- Task -
Leave every image behind and restate the data word for word.
⟨
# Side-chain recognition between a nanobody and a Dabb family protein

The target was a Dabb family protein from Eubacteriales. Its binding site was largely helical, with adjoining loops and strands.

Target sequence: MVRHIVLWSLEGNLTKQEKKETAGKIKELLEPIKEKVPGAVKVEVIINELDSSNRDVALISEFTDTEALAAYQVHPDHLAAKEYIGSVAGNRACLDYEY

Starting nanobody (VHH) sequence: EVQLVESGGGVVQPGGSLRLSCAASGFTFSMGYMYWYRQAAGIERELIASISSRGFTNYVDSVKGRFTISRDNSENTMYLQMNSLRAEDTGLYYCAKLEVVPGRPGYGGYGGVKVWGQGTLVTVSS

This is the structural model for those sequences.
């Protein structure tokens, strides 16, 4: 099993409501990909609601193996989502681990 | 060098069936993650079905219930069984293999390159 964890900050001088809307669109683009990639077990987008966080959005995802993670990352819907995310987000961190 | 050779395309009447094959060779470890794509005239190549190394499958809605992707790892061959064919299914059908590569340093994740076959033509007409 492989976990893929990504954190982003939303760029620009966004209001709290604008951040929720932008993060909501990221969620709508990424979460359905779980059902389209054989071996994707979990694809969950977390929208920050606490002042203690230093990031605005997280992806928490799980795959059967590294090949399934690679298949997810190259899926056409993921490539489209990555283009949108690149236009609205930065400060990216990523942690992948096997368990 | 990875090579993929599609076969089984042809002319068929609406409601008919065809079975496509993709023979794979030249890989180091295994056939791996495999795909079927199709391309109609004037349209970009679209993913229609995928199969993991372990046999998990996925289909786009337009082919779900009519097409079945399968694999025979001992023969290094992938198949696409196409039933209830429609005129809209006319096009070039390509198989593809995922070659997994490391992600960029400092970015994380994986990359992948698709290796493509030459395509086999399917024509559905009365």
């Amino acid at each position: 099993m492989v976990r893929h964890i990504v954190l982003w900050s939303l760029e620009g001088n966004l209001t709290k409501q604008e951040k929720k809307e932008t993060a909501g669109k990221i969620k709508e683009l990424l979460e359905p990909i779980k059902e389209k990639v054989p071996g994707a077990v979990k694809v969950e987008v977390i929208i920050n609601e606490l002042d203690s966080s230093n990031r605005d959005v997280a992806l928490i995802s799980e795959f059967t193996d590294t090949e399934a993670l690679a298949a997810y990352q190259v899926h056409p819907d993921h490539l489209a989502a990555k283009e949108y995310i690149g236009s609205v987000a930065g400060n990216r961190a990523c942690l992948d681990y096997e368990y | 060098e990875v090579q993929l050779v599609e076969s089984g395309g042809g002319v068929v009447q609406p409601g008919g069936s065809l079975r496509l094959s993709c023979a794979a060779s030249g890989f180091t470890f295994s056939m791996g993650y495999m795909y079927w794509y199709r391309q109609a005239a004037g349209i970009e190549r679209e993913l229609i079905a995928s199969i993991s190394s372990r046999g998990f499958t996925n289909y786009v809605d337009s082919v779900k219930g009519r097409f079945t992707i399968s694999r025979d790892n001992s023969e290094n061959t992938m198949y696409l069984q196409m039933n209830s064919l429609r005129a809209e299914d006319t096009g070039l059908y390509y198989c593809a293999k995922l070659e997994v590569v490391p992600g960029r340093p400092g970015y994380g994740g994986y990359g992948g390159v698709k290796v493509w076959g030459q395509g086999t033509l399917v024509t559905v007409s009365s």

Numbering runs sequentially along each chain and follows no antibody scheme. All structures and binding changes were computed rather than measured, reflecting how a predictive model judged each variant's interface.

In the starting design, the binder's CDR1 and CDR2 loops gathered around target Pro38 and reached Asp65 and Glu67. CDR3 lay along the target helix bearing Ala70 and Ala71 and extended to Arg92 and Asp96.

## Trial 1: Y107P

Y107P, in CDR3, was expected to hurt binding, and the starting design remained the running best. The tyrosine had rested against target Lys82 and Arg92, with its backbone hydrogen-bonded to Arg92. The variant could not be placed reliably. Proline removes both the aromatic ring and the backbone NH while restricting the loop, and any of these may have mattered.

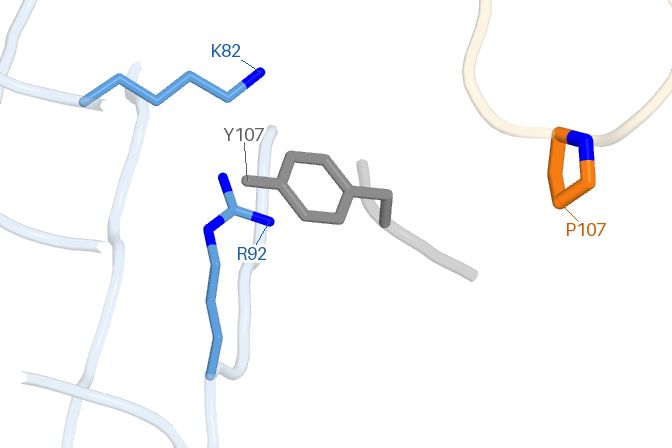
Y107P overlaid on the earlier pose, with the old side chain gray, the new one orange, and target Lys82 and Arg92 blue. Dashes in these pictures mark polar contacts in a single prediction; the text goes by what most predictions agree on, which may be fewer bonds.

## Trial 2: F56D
⟩
- Result -
# Side-chain recognition between a nanobody and a Dabb family protein

The target was a Dabb family protein from Eubacteriales. Its binding site was largely helical, with adjoining loops and strands.

Target sequence: MVRHIVLWSLEGNLTKQEKKETAGKIKELLEPIKEKVPGAVKVEVIINELDSSNRDVALISEFTDTEALAAYQVHPDHLAAKEYIGSVAGNRACLDYEY

Starting nanobody (VHH) sequence: EVQLVESGGGVVQPGGSLRLSCAASGFTFSMGYMYWYRQAAGIERELIASISSRGFTNYVDSVKGRFTISRDNSENTMYLQMNSLRAEDTGLYYCAKLEVVPGRPGYGGYGGVKVWGQGTLVTVSS

This is the structural model for those sequences.
């Protein structure tokens, strides 16, 4: 099993409501990909609601193996989502681990 | 060098069936993650079905219930069984293999390159 964890900050001088809307669109683009990639077990987008966080959005995802993670990352819907995310987000961190 | 050779395309009447094959060779470890794509005239190549190394499958809605992707790892061959064919299914059908590569340093994740076959033509007409 492989976990893929990504954190982003939303760029620009966004209001709290604008951040929720932008993060909501990221969620709508990424979460359905779980059902389209054989071996994707979990694809969950977390929208920050606490002042203690230093990031605005997280992806928490799980795959059967590294090949399934690679298949997810190259899926056409993921490539489209990555283009949108690149236009609205930065400060990216990523942690992948096997368990 | 990875090579993929599609076969089984042809002319068929609406409601008919065809079975496509993709023979794979030249890989180091295994056939791996495999795909079927199709391309109609004037349209970009679209993913229609995928199969993991372990046999998990996925289909786009337009082919779900009519097409079945399968694999025979001992023969290094992938198949696409196409039933209830429609005129809209006319096009070039390509198989593809995922070659997994490391992600960029400092970015994380994986990359992948698709290796493509030459395509086999399917024509559905009365």
């Amino acid at each position: 099993m492989v976990r893929h964890i990504v954190l982003w900050s939303l760029e620009g001088n966004l209001t709290k409501q604008e951040k929720k809307e932008t993060a909501g669109k990221i969620k709508e683009l990424l979460e359905p990909i779980k059902e389209k990639v054989p071996g994707a077990v979990k694809v969950e987008v977390i929208i920050n609601e606490l002042d203690s966080s230093n990031r605005d959005v997280a992806l928490i995802s799980e795959f059967t193996d590294t090949e399934a993670l690679a298949a997810y990352q190259v899926h056409p819907d993921h490539l489209a989502a990555k283009e949108y995310i690149g236009s609205v987000a930065g400060n990216r961190a990523c942690l992948d681990y096997e368990y | 060098e990875v090579q993929l050779v599609e076969s089984g395309g042809g002319v068929v009447q609406p409601g008919g069936s065809l079975r496509l094959s993709c023979a794979a060779s030249g890989f180091t470890f295994s056939m791996g993650y495999m795909y079927w794509y199709r391309q109609a005239a004037g349209i970009e190549r679209e993913l229609i079905a995928s199969i993991s190394s372990r046999g998990f499958t996925n289909y786009v809605d337009s082919v779900k219930g009519r097409f079945t992707i399968s694999r025979d790892n001992s023969e290094n061959t992938m198949y696409l069984q196409m039933n209830s064919l429609r005129a809209e299914d006319t096009g070039l059908y390509y198989c593809a293999k995922l070659e997994v590569v490391p992600g960029r340093p400092g970015y994380g994740g994986y990359g992948g390159v698709k290796v493509w076959g030459q395509g086999t033509l399917v024509t559905v007409s009365s």

Numbering runs sequentially along each chain and follows no antibody scheme. All structures and binding changes were computed rather than measured, reflecting how a predictive model judged each variant's interface.

In the starting design, the binder's CDR1 and CDR2 loops gathered around target Pro38 and reached Asp65 and Glu67. CDR3 lay along the target helix bearing Ala70 and Ala71 and extended to Arg92 and Asp96.

## Trial 1: Y107P

Y107P, in CDR3, was expected to hurt binding, and the starting design remained the running best. The tyrosine had rested against target Lys82 and Arg92, with its backbone hydrogen-bonded to Arg92. The variant could not be placed reliably. Proline removes both the aromatic ring and the backbone NH while restricting the loop, and any of these may have mattered.

Y107P overlaid on the earlier pose, with the old side chain gray, the new one orange, and target Lys82 and Arg92 blue. Dashes in these pictures mark polar contacts in a single prediction; the text goes by what most predictions agree on, which may be fewer bonds.

## Trial 2: F56D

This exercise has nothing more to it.